What you are asked to do:
Search the data below for the string "Amino". Extract every line that contains it.

Supplied entries:
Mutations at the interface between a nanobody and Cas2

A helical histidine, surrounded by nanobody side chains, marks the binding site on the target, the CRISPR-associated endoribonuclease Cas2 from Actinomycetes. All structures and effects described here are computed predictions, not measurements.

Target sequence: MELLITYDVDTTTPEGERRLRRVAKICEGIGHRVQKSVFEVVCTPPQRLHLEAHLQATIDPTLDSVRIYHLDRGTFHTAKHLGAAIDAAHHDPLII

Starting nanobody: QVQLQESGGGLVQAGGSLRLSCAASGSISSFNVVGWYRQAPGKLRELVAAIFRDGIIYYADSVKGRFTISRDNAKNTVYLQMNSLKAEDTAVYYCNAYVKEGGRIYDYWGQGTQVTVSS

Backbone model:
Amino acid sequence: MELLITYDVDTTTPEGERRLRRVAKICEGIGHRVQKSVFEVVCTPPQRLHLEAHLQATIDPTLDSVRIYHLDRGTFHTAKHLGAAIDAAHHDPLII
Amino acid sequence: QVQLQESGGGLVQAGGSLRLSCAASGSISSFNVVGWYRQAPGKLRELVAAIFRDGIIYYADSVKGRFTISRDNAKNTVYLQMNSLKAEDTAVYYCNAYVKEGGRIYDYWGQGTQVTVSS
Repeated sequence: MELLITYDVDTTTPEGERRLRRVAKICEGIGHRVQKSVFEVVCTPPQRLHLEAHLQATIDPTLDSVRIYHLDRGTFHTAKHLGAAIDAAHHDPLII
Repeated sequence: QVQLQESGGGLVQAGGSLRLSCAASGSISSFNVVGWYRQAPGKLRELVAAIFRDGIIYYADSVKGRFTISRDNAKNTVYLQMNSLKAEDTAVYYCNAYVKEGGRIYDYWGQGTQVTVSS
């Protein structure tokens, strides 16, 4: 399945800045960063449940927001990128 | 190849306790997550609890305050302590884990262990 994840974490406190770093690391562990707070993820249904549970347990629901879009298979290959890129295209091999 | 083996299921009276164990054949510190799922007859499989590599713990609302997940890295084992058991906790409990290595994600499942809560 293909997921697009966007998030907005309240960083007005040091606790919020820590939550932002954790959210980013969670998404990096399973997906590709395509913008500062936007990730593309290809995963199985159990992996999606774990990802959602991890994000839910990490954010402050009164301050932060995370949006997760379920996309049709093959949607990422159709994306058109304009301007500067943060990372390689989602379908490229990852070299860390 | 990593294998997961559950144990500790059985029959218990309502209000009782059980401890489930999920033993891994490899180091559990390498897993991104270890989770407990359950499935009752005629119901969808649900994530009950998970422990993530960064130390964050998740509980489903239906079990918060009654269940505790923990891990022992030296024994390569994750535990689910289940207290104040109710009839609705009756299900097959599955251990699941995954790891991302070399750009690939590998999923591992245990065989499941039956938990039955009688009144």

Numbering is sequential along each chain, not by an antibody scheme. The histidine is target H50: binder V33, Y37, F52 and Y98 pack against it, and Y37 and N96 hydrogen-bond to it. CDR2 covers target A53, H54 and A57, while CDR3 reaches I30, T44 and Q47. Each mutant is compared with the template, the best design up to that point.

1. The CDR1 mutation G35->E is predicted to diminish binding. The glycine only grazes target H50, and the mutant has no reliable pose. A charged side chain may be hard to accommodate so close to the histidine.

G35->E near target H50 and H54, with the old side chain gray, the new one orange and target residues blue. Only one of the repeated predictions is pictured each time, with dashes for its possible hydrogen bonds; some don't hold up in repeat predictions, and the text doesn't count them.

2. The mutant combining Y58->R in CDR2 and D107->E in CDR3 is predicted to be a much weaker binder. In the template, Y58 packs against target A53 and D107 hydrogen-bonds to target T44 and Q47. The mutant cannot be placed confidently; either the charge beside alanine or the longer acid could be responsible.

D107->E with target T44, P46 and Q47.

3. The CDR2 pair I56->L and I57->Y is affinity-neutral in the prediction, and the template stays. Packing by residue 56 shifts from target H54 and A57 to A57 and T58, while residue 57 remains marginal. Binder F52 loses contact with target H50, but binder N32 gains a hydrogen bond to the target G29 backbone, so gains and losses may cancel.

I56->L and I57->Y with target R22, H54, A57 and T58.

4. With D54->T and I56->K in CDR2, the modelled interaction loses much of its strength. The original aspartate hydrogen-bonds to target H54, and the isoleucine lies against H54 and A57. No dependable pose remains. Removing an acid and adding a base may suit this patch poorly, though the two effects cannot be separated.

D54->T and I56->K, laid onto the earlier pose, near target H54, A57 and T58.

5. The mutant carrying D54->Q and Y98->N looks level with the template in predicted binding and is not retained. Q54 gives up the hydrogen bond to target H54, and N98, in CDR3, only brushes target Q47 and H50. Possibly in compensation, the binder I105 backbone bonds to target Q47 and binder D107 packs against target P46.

...

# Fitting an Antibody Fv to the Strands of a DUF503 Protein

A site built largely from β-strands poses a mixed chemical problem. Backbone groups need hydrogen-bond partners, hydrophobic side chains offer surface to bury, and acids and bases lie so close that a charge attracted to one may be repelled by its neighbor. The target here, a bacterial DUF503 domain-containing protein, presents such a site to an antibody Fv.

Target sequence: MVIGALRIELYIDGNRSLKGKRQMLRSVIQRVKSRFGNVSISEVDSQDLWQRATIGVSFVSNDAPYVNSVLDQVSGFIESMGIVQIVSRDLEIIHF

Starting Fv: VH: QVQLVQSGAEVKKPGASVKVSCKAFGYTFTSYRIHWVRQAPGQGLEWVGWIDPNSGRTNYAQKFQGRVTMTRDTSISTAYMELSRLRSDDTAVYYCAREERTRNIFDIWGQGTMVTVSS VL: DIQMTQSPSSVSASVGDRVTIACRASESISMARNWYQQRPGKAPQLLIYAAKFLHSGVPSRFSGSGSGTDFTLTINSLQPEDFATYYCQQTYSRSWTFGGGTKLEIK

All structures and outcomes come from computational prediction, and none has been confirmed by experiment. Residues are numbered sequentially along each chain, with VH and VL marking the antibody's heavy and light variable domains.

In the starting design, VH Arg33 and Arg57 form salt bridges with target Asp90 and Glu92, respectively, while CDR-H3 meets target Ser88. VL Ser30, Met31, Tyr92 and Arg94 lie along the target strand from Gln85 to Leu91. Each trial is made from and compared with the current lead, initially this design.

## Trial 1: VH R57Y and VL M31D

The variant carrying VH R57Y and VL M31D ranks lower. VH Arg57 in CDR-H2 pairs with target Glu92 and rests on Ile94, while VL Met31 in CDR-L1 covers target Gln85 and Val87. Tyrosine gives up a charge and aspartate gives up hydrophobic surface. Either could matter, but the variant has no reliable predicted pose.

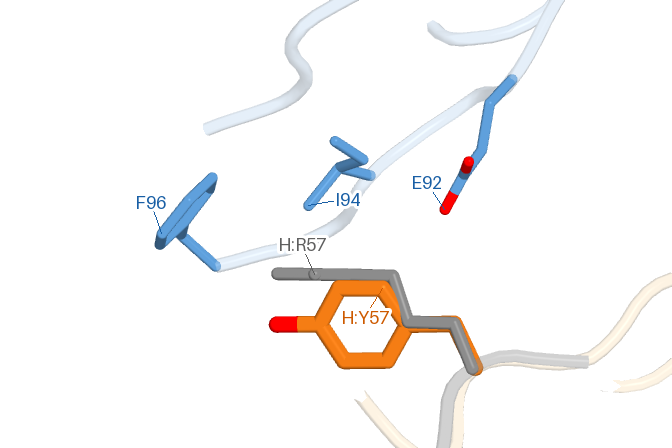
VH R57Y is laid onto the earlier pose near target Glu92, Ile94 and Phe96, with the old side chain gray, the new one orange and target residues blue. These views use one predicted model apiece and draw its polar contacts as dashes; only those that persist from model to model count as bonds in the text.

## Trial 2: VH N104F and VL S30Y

--

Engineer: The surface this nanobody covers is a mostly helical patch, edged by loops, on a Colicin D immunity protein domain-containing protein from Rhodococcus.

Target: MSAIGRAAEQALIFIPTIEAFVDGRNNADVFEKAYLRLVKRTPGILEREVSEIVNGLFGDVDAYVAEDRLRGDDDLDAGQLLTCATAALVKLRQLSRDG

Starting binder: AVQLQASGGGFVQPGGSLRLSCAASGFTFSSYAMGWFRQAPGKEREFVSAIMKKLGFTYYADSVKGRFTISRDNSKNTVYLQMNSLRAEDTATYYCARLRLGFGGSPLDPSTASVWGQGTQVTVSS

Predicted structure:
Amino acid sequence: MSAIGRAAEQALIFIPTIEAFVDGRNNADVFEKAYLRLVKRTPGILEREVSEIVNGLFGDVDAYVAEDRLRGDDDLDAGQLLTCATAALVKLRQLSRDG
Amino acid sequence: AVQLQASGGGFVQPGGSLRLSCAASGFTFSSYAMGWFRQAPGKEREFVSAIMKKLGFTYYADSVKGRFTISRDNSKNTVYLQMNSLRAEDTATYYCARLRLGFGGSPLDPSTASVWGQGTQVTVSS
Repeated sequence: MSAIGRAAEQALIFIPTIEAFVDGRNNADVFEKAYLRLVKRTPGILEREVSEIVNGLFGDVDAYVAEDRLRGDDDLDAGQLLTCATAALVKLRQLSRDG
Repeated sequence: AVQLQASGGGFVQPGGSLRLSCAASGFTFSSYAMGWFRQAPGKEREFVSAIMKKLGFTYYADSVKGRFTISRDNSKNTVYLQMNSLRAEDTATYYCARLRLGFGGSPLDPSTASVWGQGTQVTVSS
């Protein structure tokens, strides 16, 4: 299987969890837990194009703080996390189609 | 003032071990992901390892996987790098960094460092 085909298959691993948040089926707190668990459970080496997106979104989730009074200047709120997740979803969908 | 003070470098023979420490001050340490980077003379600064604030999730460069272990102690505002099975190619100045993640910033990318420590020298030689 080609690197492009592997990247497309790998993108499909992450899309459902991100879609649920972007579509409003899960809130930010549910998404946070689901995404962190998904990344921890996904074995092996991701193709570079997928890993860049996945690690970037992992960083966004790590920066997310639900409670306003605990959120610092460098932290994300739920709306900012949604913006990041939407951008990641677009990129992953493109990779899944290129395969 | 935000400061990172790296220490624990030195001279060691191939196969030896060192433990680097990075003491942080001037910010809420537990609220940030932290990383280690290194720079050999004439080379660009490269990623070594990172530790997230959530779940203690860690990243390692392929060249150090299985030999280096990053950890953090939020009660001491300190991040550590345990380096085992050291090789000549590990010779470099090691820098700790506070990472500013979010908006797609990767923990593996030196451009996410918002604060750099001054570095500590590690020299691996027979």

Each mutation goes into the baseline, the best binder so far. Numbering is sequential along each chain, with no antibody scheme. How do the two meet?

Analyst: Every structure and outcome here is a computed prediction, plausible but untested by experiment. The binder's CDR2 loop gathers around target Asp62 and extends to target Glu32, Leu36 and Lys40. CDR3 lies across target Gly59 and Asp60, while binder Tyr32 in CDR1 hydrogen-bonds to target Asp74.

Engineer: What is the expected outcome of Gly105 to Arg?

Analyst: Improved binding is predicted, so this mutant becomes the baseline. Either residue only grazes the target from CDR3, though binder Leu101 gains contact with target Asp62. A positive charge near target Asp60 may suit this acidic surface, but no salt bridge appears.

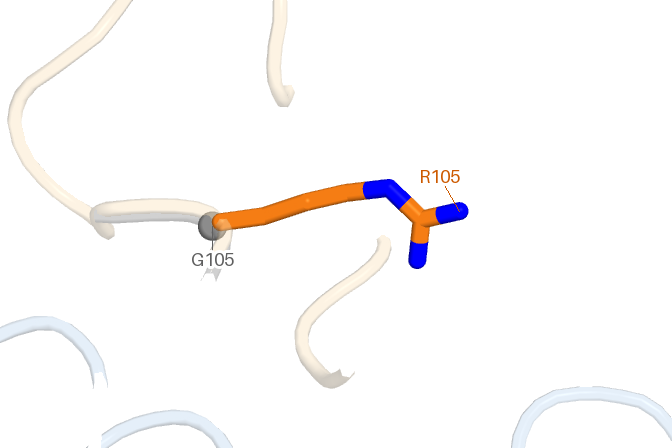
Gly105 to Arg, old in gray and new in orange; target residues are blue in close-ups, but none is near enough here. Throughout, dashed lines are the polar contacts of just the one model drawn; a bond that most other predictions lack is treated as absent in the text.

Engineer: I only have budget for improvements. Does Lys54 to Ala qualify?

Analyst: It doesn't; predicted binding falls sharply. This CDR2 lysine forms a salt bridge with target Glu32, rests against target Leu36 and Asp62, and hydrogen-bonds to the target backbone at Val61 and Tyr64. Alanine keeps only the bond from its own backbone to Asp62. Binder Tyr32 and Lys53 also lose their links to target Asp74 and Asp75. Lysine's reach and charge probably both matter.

Result for this task:
Amino acid sequence: MELLITYDVDTTTPEGERRLRRVAKICEGIGHRVQKSVFEVVCTPPQRLHLEAHLQATIDPTLDSVRIYHLDRGTFHTAKHLGAAIDAAHHDPLII
Amino acid sequence: QVQLQESGGGLVQAGGSLRLSCAASGSISSFNVVGWYRQAPGKLRELVAAIFRDGIIYYADSVKGRFTISRDNAKNTVYLQMNSLKAEDTAVYYCNAYVKEGGRIYDYWGQGTQVTVSS
Amino acid sequence: MSAIGRAAEQALIFIPTIEAFVDGRNNADVFEKAYLRLVKRTPGILEREVSEIVNGLFGDVDAYVAEDRLRGDDDLDAGQLLTCATAALVKLRQLSRDG
Amino acid sequence: AVQLQASGGGFVQPGGSLRLSCAASGFTFSSYAMGWFRQAPGKEREFVSAIMKKLGFTYYADSVKGRFTISRDNSKNTVYLQMNSLRAEDTATYYCARLRLGFGGSPLDPSTASVWGQGTQVTVSS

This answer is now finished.